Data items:

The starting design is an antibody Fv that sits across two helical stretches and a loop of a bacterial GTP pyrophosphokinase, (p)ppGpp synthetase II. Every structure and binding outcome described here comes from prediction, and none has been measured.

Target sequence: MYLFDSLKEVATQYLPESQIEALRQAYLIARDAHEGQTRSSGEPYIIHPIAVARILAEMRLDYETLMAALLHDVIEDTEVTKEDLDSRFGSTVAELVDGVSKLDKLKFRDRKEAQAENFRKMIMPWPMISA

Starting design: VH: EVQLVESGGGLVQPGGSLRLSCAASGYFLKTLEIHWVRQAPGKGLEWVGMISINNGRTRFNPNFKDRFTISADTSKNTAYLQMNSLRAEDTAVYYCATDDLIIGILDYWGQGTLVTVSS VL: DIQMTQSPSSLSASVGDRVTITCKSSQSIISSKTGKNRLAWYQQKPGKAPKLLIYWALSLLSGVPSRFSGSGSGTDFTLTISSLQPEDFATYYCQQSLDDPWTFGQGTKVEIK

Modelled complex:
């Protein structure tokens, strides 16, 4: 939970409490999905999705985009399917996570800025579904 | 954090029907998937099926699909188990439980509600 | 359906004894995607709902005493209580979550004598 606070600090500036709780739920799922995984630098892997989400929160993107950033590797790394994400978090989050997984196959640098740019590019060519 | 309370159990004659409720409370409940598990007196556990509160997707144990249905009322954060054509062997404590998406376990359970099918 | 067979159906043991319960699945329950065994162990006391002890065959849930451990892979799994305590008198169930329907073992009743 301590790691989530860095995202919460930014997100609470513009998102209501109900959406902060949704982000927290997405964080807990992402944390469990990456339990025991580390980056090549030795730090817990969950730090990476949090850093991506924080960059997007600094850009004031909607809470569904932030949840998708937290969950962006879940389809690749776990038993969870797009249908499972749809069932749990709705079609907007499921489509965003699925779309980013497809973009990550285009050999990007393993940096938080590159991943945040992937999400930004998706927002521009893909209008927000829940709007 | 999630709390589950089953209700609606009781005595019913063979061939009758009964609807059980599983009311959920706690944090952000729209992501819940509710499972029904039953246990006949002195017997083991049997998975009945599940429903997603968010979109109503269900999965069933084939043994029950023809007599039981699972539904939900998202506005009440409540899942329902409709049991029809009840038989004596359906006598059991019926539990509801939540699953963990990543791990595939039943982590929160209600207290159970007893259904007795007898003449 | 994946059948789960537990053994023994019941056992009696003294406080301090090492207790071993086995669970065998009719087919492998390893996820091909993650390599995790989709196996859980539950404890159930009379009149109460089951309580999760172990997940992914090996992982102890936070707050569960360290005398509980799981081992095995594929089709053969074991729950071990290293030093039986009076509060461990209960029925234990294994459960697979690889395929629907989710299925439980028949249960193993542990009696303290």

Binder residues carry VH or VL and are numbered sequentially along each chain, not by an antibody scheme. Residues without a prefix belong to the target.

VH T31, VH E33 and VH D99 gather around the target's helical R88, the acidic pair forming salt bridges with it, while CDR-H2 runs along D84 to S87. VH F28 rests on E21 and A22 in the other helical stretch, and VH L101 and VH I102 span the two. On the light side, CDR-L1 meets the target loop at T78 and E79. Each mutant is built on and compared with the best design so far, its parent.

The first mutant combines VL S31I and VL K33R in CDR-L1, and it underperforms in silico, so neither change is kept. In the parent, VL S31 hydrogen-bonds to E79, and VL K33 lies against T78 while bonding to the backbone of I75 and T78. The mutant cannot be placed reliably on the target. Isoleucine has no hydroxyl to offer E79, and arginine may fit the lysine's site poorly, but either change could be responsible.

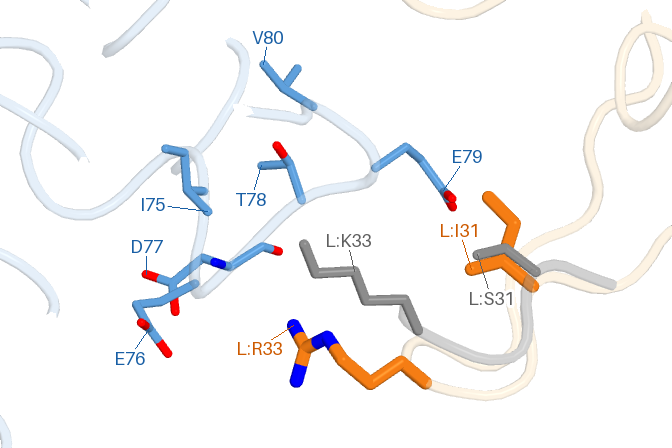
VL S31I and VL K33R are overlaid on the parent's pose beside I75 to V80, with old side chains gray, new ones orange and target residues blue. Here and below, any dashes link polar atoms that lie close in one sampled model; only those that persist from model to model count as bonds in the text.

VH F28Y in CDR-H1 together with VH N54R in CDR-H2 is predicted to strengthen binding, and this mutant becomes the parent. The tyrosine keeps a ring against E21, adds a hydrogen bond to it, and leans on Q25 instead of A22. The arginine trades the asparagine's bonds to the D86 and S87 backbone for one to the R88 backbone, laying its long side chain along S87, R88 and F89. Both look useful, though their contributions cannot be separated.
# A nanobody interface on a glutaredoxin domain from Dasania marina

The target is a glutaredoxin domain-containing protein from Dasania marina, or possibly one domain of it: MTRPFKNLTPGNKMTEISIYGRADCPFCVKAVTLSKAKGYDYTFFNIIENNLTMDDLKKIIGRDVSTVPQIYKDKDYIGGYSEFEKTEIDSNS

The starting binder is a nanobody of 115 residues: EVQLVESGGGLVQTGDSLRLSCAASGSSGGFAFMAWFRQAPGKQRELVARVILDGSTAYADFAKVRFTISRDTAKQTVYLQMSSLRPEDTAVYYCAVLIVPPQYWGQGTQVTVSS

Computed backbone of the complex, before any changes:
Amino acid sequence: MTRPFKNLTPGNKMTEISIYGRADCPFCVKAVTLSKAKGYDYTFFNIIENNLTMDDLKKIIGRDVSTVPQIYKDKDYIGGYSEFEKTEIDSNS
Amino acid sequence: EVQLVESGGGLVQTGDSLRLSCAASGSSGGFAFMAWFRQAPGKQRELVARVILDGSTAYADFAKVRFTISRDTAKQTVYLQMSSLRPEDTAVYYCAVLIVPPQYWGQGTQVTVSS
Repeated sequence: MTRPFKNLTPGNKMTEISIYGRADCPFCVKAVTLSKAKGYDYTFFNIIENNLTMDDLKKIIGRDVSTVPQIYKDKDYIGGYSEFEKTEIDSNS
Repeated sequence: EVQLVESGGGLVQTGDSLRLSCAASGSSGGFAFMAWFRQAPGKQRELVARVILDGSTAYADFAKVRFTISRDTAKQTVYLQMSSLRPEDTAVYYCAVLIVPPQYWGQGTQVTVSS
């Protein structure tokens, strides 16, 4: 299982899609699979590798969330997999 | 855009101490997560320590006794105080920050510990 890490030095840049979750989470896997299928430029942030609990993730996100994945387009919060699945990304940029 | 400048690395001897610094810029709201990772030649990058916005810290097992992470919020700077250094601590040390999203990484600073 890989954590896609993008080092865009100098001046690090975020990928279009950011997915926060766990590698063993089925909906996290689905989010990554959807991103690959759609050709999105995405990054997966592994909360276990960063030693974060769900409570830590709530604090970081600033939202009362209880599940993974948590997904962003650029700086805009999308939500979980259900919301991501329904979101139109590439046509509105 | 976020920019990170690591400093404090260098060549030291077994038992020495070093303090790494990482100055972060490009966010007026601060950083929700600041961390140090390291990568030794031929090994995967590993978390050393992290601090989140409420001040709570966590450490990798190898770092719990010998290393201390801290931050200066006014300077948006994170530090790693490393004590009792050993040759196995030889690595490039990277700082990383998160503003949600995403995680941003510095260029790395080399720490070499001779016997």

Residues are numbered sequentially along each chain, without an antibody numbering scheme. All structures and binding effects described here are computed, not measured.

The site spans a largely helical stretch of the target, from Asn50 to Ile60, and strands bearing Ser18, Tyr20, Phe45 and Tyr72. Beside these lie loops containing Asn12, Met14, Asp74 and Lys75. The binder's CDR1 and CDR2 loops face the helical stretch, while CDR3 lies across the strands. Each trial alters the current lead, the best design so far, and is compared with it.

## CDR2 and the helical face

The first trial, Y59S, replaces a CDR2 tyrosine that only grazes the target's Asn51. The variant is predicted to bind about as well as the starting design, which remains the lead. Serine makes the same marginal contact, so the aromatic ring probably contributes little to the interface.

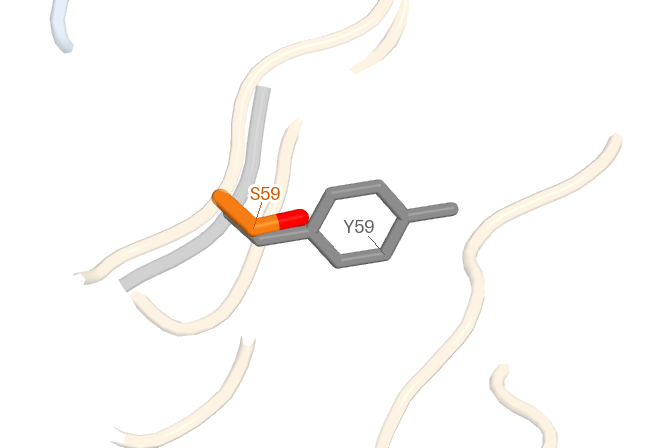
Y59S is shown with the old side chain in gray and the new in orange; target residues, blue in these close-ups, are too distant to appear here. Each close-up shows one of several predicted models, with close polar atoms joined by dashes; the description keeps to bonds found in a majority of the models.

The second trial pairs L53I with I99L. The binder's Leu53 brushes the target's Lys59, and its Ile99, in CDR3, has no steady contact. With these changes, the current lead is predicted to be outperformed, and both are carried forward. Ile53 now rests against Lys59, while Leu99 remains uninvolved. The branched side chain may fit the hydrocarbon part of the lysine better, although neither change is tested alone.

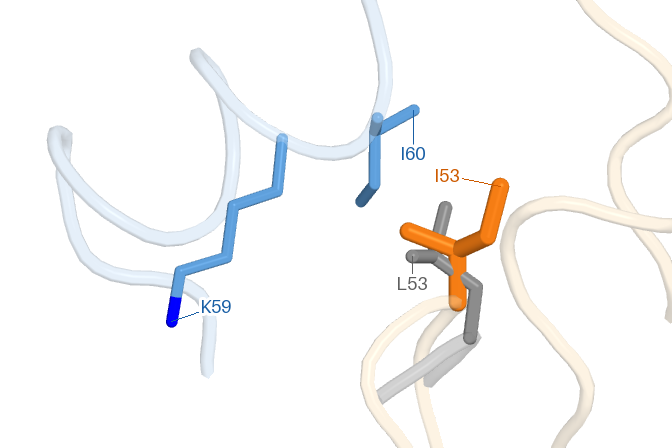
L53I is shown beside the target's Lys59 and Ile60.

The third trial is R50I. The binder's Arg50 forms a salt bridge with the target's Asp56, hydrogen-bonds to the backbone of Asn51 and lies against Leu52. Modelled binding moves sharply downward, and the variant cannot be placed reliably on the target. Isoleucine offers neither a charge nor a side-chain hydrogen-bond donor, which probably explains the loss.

== WHAT YOU SHOULD DO ==
The lines to return are those with the string "nanobody" in them; copy each from the entries above.

== EXERCISE ANSWER ==
# A nanobody interface on a glutaredoxin domain from Dasania marina
The starting binder is a nanobody of 115 residues: EVQLVESGGGLVQTGDSLRLSCAASGSSGGFAFMAWFRQAPGKQRELVARVILDGSTAYADFAKVRFTISRDTAKQTVYLQMSSLRPEDTAVYYCAVLIVPPQYWGQGTQVTVSS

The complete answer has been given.